TPS évitée: incurie injustifiable du gouvernement Trudeau

Jean-Paul Gagné|Édition de la mi‑mai 2019

CHRONIQUE. En refusant de faire percevoir la TPS sur les produits et services numériques vendus au Canada par des firmes étrangères, le gouvernement fédéral s’est privé de 169 millions de dollars en 2017.

En réalité, c’est nous, les contribuables, qui avons été privés de cet argent puisque Ottawa décide des impôts et des taxes que nous devons lui payer. Ces 169 M$ auraient pu être utilisés pour réduire notre déficit et notre dette publique.

Cette somme, calculée par le ministère des Finances, est probablement sous-estimée. Puisque le commerce en ligne croît très rapidement, la perte du fédéral a été encore plus grande en 2018 et elle sera à nouveau supérieure en 2019.
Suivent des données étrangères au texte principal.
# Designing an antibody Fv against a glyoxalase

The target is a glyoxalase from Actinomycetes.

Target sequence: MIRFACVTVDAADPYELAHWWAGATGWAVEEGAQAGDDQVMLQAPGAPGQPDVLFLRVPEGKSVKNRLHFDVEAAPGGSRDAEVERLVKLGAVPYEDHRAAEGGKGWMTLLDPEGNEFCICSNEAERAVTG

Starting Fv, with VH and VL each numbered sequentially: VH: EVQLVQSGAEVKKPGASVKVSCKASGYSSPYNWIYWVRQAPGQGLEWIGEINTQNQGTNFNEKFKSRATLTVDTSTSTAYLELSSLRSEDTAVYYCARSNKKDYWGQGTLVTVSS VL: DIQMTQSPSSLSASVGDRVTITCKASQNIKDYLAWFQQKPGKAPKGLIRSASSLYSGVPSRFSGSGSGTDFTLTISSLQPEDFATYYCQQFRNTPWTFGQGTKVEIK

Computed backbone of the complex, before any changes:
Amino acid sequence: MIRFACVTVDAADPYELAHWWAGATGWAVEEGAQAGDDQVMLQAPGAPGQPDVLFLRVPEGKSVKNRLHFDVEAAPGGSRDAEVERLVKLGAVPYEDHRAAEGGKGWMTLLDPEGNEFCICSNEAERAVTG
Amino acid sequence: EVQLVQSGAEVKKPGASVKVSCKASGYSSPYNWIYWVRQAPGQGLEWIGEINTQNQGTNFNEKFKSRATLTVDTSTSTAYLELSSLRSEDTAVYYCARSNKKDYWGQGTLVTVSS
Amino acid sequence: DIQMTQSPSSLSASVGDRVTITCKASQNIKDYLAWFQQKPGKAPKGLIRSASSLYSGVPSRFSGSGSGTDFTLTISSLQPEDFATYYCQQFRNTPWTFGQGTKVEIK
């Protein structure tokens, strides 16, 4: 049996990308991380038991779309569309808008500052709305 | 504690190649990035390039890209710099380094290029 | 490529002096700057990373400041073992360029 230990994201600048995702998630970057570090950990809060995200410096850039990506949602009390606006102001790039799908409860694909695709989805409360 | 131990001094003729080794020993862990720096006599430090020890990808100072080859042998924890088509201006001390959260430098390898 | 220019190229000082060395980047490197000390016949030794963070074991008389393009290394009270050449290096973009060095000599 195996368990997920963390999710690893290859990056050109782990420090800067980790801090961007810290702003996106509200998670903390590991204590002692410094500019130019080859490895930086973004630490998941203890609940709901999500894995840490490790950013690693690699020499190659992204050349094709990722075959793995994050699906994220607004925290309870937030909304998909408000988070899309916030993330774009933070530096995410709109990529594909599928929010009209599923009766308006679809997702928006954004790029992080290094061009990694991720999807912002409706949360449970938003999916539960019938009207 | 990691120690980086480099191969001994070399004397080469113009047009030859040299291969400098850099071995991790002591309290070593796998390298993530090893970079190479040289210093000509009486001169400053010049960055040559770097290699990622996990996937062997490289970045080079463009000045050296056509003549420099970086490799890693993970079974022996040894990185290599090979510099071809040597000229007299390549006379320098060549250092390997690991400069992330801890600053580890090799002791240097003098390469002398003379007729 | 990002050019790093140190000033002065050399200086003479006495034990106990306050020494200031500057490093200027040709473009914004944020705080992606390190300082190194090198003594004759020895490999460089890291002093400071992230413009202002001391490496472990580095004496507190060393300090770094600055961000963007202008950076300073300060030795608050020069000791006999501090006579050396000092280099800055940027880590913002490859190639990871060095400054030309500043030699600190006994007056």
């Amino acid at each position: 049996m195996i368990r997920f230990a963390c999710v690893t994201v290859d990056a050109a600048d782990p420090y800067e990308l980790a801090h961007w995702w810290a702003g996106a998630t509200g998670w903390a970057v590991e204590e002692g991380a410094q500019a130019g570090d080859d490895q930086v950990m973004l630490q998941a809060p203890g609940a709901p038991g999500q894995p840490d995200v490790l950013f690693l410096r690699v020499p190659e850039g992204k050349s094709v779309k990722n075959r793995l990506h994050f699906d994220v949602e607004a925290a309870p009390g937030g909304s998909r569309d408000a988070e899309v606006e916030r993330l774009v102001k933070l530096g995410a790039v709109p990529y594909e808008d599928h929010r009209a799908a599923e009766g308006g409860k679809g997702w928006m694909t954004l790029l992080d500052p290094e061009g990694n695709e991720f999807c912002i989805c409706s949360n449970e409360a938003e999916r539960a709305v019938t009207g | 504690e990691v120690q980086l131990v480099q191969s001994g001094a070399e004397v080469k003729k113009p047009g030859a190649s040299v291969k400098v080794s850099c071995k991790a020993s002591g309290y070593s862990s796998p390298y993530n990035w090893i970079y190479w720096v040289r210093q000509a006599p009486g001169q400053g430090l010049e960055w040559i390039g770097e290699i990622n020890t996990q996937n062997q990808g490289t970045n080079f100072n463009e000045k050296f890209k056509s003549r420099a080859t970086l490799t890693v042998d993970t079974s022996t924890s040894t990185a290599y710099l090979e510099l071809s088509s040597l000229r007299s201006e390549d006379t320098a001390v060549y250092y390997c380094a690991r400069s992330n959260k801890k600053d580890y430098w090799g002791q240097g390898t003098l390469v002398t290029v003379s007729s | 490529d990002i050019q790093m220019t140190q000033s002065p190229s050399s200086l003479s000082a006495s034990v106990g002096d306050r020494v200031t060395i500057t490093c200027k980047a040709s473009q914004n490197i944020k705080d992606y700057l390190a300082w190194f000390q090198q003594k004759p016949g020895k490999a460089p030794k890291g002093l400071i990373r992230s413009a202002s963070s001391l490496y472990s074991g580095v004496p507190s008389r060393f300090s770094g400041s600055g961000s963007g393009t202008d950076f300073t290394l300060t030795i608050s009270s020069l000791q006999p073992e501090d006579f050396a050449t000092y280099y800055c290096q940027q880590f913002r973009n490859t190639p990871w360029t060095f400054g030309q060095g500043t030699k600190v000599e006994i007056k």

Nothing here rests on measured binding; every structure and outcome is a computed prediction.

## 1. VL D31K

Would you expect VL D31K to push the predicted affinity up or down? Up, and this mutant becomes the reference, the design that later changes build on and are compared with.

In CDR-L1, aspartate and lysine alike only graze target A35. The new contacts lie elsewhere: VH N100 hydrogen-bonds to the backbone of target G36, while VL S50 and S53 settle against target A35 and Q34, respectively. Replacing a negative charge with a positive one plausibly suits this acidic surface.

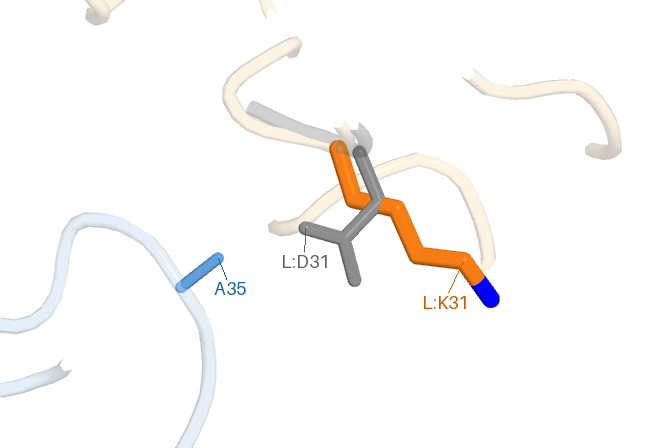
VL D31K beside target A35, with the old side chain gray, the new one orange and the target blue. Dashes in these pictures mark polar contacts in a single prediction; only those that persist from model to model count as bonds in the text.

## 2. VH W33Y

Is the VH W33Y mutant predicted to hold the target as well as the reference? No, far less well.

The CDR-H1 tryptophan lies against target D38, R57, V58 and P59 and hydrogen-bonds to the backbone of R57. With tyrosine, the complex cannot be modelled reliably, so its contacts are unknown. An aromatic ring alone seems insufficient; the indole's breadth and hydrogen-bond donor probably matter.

La non-perception de cette taxe est dénoncée par le vérificateur général du Canada, mais cette incohérence n’ébranle pas le premier ministre, Justin Trudeau, qui répond bêtement qu’il ne veut pas accroître les taxes des Canadiens. Sait-il au moins que, ce faisant, il nuit à l’économie canadienne de deux façons ?

Primo, il favorise une concurrence déloyale contre les entreprises canadiennes, dont les prix deviennent ainsi moins concurrentiels que ceux des grandes multinationales étrangères, telles que Google, Facebook, Netflix, Amazon, Apple, Spotify, etc. qui, non seulement ne paient à peu près pas d’impôt au Canada, mais envoient une grande partie de leurs profits à l’étranger et, souvent, dans des paradis fiscaux.

Secundo, en permettant aux sociétés établies à l’étranger de ne pas percevoir de TPS sur les produits et services étrangers vendus au Canada par voie électronique, Ottawa encourage des sociétés canadiennes à se doter d’une filiale étrangère pour faire du commerce électronique au Canada et il décourage les entreprises étrangères à s’établir à cette fin au Canada.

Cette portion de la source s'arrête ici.